There is good news for many cancer patients in New South Wales. Those patients having unabated nausea and vomiting during and after chemo therapy will be tested against a cannabis tablet.
According to the NSW government, the proposed clinical trial of the cannabis tablet will be one of the largest of its kind. NSW Premier Mike Baird is hoping a major breakthrough. He said the cannabis tablet could “fill the void” where other treatments have failed in curing nausea, reports News Corp.
“I think all of us who know people who are in the battle for their lives (need) to have some form of relief,” Baird said.
Canadian pharmaceutical company Tilray will supply the cannabis tablet,which will be administered to more than 300 cancer patients with poor response to traditional treatments.
The enrolment for the trial will start in June 2016. Associate Professor Peter Grimison said a preliminary trial on the efficacy of cannabis to cure nausea caused by chemotherapy was successful.
“But this is actually going to be the largest, most definitive trial in this indication so we can definitely say to patients, `This will help you or it won’t’,” he said.
The cannabis trial for cancer patients is one major outcome of Australia formally allowing access to medical marijuana. The Australian Parliament in February passed a law that legalized the production of cannabis for medicinal and scientific purposes.
Thanks to the changes made to the Narcotic Drugs Act of 1967, cannabis can be grown legally across the country. An authority will also come up to oversee its licensing, production and distribution.
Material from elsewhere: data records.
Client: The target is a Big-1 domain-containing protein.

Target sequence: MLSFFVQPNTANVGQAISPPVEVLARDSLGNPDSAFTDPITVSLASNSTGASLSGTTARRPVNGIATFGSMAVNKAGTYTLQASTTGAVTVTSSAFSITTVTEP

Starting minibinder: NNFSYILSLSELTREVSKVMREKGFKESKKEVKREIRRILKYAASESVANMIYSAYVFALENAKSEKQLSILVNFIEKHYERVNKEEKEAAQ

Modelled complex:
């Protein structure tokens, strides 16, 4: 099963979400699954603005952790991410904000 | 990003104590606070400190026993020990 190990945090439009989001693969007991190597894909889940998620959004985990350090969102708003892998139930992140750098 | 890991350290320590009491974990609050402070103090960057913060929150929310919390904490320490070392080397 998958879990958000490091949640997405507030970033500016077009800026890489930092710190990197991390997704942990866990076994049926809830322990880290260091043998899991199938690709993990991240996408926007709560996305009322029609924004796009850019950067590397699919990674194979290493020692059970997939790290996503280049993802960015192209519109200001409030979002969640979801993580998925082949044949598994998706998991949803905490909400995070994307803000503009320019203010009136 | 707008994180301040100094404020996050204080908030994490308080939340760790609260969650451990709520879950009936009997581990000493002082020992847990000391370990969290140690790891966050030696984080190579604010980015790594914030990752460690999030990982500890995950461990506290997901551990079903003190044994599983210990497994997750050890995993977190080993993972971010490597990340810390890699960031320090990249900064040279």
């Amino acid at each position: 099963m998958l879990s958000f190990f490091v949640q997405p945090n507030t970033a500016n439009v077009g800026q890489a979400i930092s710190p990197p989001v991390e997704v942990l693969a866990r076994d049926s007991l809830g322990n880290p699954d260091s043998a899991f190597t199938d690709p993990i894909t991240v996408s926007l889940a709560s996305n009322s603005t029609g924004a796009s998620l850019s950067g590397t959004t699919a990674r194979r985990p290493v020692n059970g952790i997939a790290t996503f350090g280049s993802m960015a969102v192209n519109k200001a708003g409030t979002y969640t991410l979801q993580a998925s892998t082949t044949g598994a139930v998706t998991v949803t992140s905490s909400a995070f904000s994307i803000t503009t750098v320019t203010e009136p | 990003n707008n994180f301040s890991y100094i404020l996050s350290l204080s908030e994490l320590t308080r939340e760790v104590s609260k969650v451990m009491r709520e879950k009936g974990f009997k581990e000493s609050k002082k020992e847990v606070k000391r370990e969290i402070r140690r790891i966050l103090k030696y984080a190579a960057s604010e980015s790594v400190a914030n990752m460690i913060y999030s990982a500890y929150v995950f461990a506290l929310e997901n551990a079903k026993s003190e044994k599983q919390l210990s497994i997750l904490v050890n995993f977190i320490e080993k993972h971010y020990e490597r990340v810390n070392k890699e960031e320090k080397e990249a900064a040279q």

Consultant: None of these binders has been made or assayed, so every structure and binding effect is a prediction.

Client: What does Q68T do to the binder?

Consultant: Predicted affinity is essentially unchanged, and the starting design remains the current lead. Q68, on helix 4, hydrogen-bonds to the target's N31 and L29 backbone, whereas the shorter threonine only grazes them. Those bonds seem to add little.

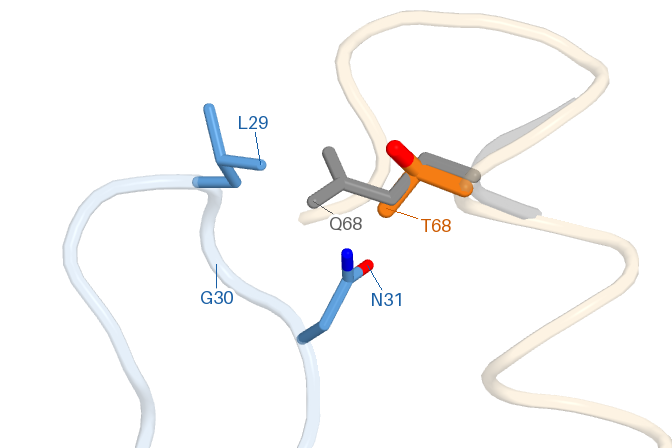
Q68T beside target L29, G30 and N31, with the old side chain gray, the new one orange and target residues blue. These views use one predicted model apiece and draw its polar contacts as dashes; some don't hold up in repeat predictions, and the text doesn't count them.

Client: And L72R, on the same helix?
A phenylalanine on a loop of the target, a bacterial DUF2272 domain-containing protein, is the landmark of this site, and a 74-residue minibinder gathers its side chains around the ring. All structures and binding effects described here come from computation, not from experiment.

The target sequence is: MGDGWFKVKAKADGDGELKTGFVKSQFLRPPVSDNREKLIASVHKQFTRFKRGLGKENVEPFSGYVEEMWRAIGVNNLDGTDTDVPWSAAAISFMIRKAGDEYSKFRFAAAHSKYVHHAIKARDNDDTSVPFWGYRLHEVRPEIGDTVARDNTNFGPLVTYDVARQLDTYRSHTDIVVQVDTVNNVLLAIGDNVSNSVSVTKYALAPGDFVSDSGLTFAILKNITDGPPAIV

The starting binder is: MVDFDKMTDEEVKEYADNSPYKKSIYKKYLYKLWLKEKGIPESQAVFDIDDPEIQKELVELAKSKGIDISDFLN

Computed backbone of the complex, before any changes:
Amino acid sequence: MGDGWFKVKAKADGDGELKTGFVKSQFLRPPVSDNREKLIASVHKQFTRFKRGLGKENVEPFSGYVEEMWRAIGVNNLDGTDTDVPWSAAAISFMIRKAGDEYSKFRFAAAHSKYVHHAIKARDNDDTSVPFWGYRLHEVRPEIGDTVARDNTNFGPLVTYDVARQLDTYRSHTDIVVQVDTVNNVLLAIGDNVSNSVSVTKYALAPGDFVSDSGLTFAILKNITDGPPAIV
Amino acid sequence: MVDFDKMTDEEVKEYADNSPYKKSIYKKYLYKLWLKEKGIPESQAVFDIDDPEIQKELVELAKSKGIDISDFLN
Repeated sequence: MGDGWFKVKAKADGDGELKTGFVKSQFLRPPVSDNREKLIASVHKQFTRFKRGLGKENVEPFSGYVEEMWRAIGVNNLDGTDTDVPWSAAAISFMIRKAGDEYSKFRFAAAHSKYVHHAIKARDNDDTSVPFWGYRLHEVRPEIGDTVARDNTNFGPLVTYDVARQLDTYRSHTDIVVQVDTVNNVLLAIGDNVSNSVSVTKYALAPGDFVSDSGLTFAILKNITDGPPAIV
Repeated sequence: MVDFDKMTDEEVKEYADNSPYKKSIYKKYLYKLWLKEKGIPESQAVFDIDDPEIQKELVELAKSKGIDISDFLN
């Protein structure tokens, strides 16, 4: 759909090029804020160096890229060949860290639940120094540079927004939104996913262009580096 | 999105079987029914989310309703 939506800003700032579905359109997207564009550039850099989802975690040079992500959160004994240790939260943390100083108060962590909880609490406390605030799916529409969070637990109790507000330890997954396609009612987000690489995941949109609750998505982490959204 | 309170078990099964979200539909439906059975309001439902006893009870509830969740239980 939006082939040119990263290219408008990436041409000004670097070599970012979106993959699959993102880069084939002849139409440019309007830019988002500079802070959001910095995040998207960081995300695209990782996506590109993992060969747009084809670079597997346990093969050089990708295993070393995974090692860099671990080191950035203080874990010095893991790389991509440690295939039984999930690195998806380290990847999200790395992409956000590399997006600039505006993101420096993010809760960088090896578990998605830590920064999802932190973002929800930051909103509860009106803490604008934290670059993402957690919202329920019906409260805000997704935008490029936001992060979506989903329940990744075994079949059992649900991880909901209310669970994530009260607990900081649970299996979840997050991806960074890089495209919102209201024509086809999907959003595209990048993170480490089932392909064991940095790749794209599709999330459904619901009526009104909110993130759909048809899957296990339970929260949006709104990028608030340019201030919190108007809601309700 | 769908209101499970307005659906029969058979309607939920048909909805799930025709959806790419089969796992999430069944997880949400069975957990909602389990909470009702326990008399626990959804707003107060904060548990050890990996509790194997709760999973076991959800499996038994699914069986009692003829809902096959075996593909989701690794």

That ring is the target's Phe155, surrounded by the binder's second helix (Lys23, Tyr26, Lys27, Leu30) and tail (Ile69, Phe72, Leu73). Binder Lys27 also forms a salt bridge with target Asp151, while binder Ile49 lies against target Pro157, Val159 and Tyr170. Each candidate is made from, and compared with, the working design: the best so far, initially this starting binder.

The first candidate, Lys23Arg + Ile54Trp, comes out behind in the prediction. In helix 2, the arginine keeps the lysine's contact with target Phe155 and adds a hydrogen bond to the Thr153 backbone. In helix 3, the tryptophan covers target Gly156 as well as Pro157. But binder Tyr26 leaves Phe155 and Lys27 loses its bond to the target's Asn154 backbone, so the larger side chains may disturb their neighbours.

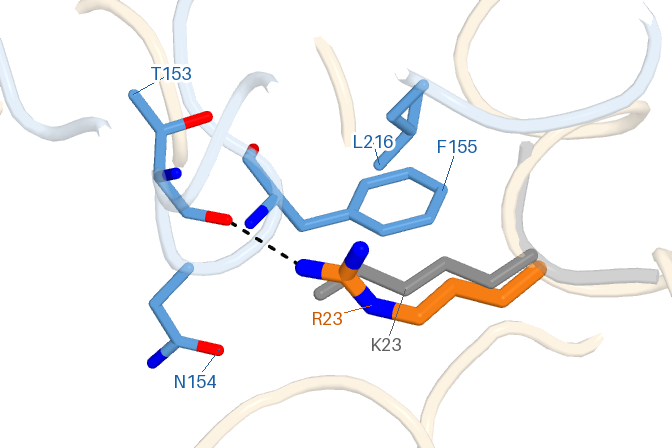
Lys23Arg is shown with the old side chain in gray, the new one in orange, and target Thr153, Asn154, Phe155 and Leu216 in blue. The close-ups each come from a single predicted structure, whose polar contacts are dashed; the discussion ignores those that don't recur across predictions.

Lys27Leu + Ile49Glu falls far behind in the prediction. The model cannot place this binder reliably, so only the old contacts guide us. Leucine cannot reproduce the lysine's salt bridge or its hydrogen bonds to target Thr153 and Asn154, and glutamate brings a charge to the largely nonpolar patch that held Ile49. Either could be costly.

Minister for Health Sussan Ley described it as a historic day for Australia. The new law will be a catalyst in developing many aspects of the medical marijuana program. Activists such as Lucy Haslam had been in the vanguard to bring the legislative changes. Her organization, United in Compassion, was very vocal in the campaign for legalizing medical cannabis. Lucy told lawmakers how she used cannabis in helping her son cope with the pain in his roughest days, reports Marijuana Times.